DATA FOR THE TASK
○ ○ ○

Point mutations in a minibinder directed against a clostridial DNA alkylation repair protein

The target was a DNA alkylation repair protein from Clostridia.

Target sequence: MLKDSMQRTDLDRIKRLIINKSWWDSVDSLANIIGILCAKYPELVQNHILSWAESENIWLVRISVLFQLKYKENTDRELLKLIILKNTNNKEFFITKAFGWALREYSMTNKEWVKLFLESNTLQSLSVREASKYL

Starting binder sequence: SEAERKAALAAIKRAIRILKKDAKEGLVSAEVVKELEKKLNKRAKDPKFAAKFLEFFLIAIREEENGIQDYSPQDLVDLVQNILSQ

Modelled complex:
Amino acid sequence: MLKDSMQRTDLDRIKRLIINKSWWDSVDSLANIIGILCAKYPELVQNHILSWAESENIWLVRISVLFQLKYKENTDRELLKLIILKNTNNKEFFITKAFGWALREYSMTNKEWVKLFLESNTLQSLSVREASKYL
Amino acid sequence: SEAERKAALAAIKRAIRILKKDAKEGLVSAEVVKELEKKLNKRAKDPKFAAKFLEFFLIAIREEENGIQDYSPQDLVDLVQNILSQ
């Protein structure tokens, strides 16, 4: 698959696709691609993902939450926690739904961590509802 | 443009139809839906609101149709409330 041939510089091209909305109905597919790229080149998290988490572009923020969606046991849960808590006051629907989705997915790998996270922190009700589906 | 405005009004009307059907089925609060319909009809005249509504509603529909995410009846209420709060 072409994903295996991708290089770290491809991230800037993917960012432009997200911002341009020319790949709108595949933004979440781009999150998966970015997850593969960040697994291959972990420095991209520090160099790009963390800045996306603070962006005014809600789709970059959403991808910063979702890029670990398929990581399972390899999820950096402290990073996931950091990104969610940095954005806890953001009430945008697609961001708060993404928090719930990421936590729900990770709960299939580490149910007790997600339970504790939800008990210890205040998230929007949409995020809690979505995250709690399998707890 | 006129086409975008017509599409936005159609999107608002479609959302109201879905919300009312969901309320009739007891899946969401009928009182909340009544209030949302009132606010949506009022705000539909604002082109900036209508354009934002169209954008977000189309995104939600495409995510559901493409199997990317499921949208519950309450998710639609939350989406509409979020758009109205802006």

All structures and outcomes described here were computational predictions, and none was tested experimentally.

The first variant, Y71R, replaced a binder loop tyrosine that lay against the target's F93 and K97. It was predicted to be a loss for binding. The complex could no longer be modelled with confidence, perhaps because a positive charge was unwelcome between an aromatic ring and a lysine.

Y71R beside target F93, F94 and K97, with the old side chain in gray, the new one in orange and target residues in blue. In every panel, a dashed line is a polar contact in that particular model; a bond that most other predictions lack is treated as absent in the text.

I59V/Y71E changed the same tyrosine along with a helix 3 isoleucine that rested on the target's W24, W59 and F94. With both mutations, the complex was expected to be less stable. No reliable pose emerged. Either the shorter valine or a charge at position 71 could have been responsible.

○ ○ ○

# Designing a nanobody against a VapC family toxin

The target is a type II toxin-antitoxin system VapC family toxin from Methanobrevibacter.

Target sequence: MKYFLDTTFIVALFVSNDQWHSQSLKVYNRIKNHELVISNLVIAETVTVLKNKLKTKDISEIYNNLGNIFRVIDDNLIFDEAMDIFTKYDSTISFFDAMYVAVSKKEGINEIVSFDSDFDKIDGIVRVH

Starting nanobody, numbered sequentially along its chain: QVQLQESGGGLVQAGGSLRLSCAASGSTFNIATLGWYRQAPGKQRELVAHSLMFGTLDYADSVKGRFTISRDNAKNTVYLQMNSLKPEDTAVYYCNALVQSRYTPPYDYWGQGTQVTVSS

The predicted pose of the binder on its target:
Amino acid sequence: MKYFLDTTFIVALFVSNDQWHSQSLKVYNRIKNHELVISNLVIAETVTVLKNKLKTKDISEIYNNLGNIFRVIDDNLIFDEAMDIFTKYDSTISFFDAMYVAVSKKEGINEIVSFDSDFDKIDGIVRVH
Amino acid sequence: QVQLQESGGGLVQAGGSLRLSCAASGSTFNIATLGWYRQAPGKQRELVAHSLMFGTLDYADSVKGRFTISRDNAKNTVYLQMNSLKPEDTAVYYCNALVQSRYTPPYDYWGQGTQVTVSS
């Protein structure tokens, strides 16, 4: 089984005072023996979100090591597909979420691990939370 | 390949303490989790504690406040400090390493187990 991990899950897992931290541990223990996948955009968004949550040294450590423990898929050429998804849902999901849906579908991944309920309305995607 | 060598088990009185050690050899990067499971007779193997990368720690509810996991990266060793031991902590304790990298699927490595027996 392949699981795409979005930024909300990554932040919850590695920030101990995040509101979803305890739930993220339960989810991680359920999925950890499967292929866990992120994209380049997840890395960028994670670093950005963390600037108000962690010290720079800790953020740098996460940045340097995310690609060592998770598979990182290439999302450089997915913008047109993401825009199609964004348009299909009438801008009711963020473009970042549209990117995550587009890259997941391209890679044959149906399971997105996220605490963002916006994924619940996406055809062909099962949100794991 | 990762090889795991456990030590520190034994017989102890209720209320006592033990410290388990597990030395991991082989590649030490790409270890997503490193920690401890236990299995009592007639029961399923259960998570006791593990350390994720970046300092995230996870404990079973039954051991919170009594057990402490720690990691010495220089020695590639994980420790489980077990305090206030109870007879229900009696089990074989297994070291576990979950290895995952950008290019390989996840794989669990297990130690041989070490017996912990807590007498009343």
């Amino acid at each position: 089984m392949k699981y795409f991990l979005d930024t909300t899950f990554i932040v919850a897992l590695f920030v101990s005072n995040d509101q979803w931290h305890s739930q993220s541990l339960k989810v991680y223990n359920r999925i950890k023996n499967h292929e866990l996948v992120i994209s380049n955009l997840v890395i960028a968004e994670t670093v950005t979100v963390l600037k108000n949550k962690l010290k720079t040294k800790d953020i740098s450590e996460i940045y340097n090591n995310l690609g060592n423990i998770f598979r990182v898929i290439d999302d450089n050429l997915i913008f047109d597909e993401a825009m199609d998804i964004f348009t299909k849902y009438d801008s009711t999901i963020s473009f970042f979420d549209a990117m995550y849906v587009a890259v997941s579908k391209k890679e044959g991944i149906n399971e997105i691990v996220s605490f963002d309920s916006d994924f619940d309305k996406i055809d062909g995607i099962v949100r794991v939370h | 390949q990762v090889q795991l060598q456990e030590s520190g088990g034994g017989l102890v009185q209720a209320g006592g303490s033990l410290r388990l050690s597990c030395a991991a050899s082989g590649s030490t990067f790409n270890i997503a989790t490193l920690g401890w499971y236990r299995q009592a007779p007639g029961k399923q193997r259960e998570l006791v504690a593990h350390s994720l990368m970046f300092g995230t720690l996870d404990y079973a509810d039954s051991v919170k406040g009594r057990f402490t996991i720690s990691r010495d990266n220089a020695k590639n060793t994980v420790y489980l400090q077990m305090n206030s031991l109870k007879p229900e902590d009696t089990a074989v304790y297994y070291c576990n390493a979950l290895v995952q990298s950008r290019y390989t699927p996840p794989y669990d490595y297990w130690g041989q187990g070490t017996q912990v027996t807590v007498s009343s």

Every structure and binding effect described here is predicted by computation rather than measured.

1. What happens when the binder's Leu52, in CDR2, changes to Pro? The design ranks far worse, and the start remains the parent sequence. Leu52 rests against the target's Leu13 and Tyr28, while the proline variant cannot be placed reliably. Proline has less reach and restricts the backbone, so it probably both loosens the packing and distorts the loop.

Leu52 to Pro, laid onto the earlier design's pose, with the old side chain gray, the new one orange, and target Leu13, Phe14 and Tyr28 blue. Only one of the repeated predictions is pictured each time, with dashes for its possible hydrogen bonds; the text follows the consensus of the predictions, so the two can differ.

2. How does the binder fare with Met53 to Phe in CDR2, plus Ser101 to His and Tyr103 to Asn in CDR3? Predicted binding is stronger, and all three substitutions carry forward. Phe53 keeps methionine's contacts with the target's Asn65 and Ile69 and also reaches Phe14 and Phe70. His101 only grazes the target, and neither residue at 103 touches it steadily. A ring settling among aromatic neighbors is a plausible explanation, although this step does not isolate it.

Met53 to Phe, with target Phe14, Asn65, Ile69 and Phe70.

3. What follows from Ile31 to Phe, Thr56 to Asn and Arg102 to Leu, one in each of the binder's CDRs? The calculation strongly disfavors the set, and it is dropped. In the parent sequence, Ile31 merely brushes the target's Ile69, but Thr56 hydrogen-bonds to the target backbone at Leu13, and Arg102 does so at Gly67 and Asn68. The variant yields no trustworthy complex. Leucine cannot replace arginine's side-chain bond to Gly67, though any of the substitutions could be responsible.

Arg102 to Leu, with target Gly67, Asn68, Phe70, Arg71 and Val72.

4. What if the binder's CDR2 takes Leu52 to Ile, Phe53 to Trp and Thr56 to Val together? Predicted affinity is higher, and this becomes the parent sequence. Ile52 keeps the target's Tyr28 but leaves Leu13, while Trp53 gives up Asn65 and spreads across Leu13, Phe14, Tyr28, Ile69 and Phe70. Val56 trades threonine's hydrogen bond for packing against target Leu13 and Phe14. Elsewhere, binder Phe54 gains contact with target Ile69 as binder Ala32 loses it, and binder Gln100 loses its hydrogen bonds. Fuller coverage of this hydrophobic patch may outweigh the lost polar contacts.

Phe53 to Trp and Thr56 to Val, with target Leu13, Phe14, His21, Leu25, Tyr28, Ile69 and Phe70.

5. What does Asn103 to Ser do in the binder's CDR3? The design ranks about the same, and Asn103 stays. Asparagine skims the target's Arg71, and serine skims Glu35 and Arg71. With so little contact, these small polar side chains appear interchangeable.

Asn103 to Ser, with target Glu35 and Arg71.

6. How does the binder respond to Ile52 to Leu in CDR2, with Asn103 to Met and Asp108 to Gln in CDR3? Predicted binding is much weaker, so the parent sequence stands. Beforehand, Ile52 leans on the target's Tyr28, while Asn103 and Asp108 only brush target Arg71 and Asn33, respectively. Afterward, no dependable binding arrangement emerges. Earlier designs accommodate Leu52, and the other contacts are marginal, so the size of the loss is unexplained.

○ ○ ○

ASSIGNMENT
Please copy every line of the material that contains the word "from".

COMPLETED EXERCISE
The target was a DNA alkylation repair protein from Clostridia.
The target is a type II toxin-antitoxin system VapC family toxin from Methanobrevibacter.
3. What follows from Ile31 to Phe, Thr56 to Asn and Arg102 to Leu, one in each of the binder's CDRs? The calculation strongly disfavors the set, and it is dropped. In the parent sequence, Ile31 merely brushes the target's Ile69, but Thr56 hydrogen-bonds to the target backbone at Leu13, and Arg102 does so at Gly67 and Asn68. The variant yields no trustworthy complex. Leucine cannot replace arginine's side-chain bond to Gly67, though any of the substitutions could be responsible.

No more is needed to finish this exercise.